Solve Max Area Isoceles Triangle Inscribed in Circle of Radius 4cm

[dontdisturbmycircles]

Hi,

I am trying to use derivatives to find the dimensions of the isoceles triangle which covers the most area inscribed in a circle of radius 4cm.

So I set the 1/2 the bottom of the triangle to x, the height of the triangle to h, and draw the radius of the circle, 4, connecting the center of the circle and the endpoint of one side of the base.

1/2 the base = x
height of isoceles triangle = h
height of triangle drawn at bottom of isoceles triangle = y = h-4


So I get to a point where I have gotten my derivative of the area function, and am trying to find a point where it = 0 so that I can find out whether that point is a max and solve the problem.

I get \frac{dA}{dh}=h*\frac{1}{2}(8h-h^{2})^{-1/2}(8-2h)+(8h-h^{2})^{1/2}=0

Then I simplify it to \frac{8h-2h^{2}+2(8h-h^{2})}{2(8h-h^{2})^{1/2}}=0

At this point can I multiply both sides by 2(8h-h^{2})^{1/2} to get

8h-2h^{2}+16h-2h^{2}=0?

I am usually hesitant to multiply by a variable when there is a 0 sitting on the other side, but I am thinking that since h must be > 0, I can do it.
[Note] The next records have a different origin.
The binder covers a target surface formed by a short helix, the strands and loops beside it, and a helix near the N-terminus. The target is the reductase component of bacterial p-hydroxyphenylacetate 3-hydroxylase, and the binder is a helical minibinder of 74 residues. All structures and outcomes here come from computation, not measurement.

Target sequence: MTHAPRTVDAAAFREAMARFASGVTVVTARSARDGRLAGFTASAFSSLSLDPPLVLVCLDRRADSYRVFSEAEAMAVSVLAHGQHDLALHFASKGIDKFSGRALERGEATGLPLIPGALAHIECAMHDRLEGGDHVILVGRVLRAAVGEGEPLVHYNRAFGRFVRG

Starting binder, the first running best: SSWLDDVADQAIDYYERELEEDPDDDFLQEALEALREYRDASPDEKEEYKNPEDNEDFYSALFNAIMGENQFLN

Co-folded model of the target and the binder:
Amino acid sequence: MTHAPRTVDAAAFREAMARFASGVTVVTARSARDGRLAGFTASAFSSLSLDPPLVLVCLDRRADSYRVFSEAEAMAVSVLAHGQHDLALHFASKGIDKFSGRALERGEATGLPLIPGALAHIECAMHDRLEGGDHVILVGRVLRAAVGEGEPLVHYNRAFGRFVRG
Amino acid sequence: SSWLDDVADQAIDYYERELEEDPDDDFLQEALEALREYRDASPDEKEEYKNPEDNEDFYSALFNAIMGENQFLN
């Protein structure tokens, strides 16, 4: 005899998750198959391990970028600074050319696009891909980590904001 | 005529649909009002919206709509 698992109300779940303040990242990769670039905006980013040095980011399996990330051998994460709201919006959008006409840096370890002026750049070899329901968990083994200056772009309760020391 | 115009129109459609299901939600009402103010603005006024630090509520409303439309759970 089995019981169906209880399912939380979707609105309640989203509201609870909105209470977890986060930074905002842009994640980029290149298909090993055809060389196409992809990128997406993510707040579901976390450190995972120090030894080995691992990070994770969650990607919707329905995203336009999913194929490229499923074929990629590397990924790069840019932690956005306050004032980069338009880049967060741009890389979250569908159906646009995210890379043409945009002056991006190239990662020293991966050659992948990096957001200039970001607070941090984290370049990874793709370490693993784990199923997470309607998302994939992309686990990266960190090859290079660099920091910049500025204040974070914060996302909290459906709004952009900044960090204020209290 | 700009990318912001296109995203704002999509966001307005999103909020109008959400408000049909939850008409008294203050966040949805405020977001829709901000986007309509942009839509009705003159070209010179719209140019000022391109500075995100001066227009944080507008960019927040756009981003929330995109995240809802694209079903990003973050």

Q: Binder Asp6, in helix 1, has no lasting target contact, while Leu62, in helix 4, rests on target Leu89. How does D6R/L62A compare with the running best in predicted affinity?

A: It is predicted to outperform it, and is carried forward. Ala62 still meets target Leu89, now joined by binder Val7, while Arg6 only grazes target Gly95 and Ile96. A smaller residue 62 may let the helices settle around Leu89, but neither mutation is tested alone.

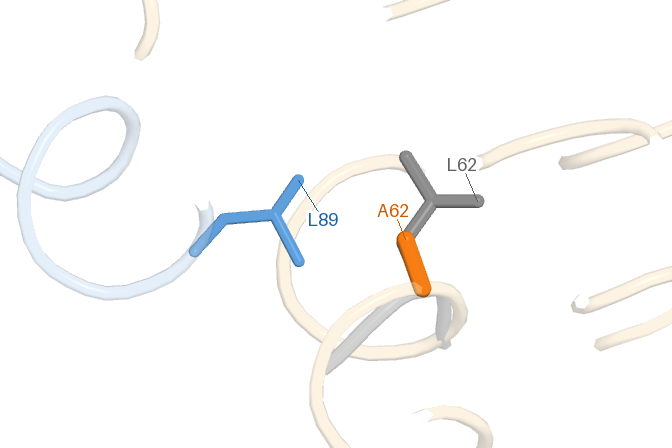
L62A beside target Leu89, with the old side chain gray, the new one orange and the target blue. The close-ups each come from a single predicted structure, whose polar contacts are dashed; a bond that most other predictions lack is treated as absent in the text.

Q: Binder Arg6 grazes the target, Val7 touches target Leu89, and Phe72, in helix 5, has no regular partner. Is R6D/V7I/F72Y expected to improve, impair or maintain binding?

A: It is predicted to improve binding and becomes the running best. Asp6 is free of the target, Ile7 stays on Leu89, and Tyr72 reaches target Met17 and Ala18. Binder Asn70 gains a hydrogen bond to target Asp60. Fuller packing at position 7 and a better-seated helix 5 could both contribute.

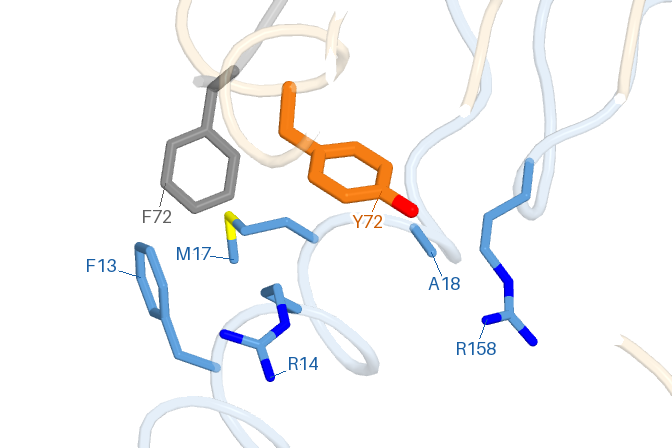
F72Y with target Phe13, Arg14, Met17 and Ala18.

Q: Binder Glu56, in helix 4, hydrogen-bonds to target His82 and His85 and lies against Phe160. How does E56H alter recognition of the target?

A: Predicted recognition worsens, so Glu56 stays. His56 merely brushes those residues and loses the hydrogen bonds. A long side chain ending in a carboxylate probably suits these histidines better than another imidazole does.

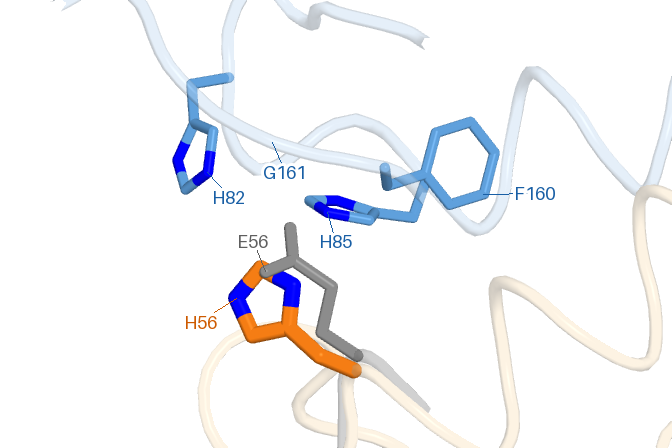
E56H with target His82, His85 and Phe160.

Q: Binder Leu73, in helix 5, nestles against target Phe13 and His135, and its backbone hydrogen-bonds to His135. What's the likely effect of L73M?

Am I wrong in this assumption?

I guess my broader question is when is it okay to multiply by a variable when there is a 0 on the other side?

 

[Hurkyl]

The only danger of multiplying is that you might be introducing extra solutions.

If you're worried, think back to what you know about rational numbers:

a/b = 0

if and only if

a = 0 and b \neq 0

(If b = 0, then you've done something wrong when deriving a/b=0)


Incidentally, somewhere along the line you assumed that h was neither 0 nor 8. Was that intentional?

 

[dontdisturbmycircles]

Ah okay, that makes sense.

What do you mean I assumed it was not 8?

 

[Hurkyl]

(foreward: your work is good, I don't mean to imply otherwise. I'm just bringing up some things to make you aware of them! So hopefully you won't be tricked in later problems where they matter)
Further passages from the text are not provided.